▶ [Stored data entries]:
━━━━━━

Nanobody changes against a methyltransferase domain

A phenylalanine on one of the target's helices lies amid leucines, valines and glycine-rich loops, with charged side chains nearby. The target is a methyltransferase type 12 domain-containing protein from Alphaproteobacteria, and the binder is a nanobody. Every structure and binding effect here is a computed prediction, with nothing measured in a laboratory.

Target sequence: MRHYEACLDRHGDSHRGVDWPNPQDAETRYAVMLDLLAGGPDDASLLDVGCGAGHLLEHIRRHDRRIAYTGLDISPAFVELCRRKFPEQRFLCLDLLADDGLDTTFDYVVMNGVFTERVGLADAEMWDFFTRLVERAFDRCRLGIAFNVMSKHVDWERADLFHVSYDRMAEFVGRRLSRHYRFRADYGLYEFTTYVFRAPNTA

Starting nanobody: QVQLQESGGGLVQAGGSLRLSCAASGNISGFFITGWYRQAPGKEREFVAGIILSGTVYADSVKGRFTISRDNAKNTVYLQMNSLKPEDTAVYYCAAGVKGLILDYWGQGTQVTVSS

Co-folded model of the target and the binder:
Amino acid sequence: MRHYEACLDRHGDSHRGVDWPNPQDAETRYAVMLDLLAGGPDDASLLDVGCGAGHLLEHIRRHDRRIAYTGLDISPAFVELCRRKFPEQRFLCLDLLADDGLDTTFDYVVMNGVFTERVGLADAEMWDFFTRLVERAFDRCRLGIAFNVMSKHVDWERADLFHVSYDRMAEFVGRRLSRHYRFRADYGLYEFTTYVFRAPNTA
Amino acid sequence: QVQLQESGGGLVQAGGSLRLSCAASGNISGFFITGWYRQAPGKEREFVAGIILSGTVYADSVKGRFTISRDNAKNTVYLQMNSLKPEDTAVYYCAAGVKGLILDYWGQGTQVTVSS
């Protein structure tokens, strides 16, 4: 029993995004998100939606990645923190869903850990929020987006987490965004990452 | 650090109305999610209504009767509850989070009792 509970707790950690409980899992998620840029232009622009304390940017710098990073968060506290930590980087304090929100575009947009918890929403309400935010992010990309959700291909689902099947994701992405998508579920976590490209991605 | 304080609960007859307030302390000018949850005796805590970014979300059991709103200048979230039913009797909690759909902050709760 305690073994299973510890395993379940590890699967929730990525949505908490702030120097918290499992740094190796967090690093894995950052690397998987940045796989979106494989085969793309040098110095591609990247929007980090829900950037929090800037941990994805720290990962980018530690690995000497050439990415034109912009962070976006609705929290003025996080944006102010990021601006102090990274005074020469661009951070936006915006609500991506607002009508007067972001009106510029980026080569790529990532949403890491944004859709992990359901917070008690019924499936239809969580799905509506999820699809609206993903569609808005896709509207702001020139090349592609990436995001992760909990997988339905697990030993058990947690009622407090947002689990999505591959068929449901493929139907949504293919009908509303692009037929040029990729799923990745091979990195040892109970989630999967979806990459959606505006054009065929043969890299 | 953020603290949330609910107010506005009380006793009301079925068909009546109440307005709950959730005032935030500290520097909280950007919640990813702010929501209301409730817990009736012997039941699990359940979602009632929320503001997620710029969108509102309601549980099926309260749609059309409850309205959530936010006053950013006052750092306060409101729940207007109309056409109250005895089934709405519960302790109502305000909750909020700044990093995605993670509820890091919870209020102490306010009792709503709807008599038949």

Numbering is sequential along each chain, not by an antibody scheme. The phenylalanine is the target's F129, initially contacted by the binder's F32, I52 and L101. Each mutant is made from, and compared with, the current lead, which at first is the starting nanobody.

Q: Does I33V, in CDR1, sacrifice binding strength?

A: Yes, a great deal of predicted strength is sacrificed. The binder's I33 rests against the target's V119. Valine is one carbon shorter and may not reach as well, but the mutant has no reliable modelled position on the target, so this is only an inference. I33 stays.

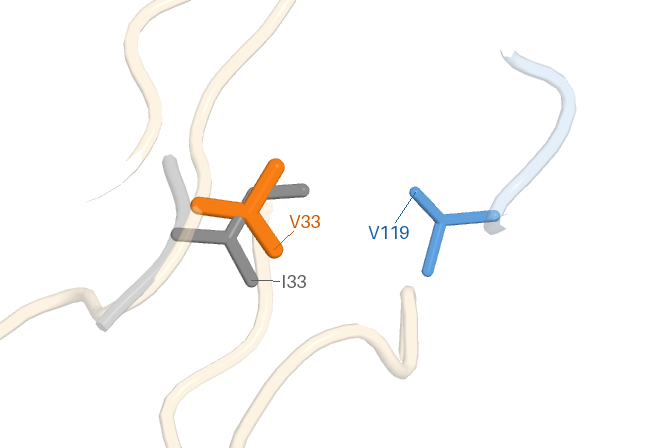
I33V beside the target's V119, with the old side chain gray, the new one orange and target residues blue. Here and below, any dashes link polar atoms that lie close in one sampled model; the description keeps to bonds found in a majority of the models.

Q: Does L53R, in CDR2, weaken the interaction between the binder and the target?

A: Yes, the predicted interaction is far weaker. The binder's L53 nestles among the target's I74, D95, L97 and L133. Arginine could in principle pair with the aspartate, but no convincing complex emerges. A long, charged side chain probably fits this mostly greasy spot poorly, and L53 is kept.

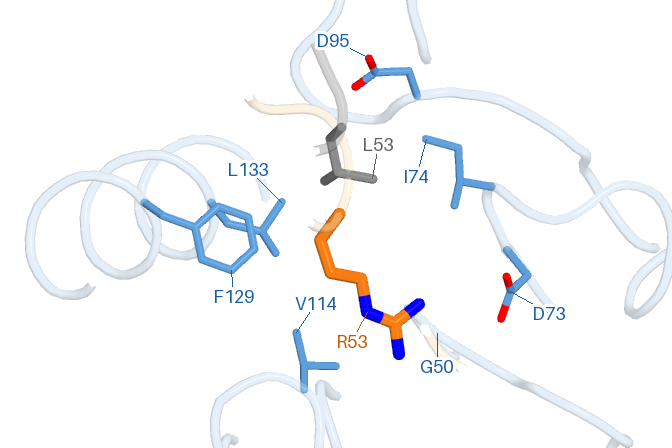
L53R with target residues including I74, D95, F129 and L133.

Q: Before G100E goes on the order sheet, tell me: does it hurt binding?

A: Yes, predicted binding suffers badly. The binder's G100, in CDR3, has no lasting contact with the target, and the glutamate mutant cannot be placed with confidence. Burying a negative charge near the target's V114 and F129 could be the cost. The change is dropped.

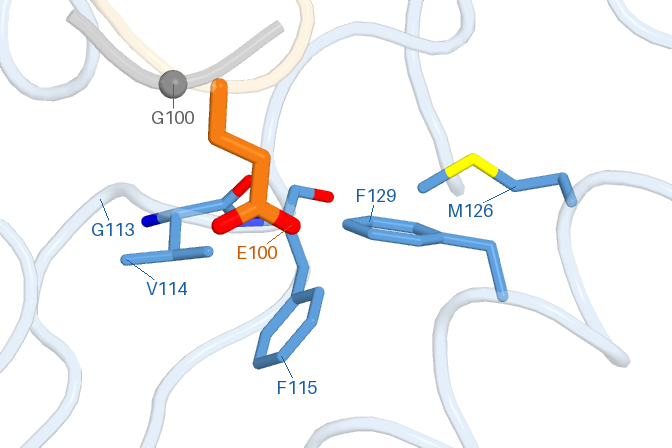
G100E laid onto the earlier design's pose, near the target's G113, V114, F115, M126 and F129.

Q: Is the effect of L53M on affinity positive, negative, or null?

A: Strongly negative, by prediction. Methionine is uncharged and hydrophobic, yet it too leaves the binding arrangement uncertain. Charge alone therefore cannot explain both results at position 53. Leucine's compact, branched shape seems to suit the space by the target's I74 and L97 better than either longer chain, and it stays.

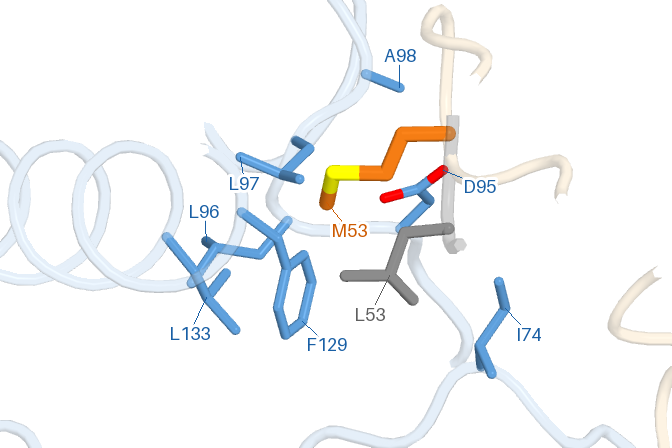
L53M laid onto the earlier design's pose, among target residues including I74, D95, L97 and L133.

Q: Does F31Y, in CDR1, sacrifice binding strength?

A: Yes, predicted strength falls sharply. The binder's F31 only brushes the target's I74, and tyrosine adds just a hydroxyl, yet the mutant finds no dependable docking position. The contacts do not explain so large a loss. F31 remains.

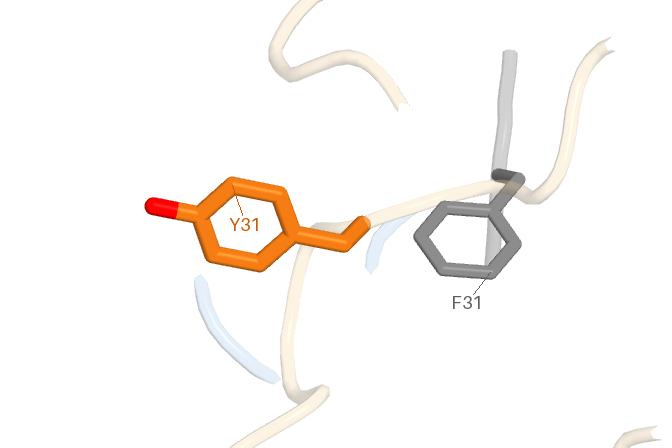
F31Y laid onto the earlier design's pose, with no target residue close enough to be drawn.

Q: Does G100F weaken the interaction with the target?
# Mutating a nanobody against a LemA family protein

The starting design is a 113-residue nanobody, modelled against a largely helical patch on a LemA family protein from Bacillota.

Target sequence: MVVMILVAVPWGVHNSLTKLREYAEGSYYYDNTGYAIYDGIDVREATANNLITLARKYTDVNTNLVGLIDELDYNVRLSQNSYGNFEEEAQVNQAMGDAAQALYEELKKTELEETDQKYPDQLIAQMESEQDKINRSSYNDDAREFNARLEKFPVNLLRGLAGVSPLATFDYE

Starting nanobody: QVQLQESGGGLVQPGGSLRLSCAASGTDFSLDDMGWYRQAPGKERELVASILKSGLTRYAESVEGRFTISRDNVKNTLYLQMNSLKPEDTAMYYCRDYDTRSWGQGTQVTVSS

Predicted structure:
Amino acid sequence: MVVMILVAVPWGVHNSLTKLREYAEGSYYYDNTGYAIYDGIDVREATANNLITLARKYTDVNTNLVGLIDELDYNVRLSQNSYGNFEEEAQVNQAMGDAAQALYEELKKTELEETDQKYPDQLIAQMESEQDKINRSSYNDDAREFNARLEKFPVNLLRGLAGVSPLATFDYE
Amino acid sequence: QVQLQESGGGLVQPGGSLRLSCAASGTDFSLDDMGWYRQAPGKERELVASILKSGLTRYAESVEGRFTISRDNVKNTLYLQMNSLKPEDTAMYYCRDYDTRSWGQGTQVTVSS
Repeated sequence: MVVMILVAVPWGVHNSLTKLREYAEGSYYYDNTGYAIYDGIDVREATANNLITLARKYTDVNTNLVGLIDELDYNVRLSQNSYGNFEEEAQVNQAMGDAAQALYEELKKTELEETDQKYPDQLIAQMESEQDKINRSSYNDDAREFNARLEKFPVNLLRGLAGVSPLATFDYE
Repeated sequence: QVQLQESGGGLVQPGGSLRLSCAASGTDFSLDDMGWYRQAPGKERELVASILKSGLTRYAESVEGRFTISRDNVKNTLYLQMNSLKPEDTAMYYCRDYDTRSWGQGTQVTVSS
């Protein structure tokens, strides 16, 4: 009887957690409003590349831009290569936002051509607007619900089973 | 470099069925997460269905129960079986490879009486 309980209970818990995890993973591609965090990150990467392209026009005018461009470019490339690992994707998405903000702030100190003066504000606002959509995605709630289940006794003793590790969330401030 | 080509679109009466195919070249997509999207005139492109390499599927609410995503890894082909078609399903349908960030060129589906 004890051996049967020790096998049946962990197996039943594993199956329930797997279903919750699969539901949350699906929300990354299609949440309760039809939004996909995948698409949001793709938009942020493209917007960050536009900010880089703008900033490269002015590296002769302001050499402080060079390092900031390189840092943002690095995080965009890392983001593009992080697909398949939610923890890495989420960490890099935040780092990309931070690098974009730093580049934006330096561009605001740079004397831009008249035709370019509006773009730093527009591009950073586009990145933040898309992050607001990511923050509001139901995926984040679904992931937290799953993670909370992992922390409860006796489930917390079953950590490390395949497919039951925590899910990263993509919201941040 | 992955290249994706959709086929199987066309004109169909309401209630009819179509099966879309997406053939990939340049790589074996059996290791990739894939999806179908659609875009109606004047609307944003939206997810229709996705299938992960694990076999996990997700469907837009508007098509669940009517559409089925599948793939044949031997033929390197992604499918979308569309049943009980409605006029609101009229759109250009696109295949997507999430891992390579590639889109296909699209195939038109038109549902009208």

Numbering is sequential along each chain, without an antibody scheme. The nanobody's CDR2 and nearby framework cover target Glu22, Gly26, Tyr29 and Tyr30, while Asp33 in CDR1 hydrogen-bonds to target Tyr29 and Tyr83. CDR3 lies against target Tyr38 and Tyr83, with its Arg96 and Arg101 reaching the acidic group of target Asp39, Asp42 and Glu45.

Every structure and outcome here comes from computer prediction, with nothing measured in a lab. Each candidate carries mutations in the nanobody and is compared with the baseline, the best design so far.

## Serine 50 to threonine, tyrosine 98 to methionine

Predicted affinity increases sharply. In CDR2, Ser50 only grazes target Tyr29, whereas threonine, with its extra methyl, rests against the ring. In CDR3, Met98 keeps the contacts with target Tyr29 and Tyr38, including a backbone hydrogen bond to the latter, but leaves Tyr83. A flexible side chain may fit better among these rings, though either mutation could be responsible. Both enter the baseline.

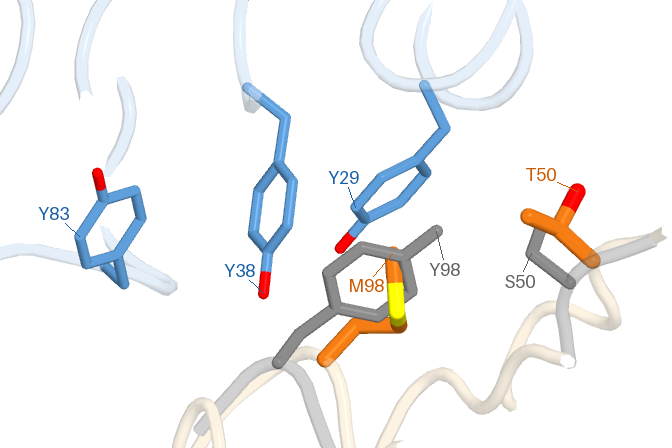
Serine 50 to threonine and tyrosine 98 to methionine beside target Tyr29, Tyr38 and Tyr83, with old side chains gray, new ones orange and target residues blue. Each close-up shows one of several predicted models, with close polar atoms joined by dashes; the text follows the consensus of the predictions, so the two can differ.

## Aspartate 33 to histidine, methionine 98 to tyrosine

━━━━━━

▶ [Activity]:
Using the records above, say how many lines contain the word "pose". Write the number alone.

▶ [Output]:
3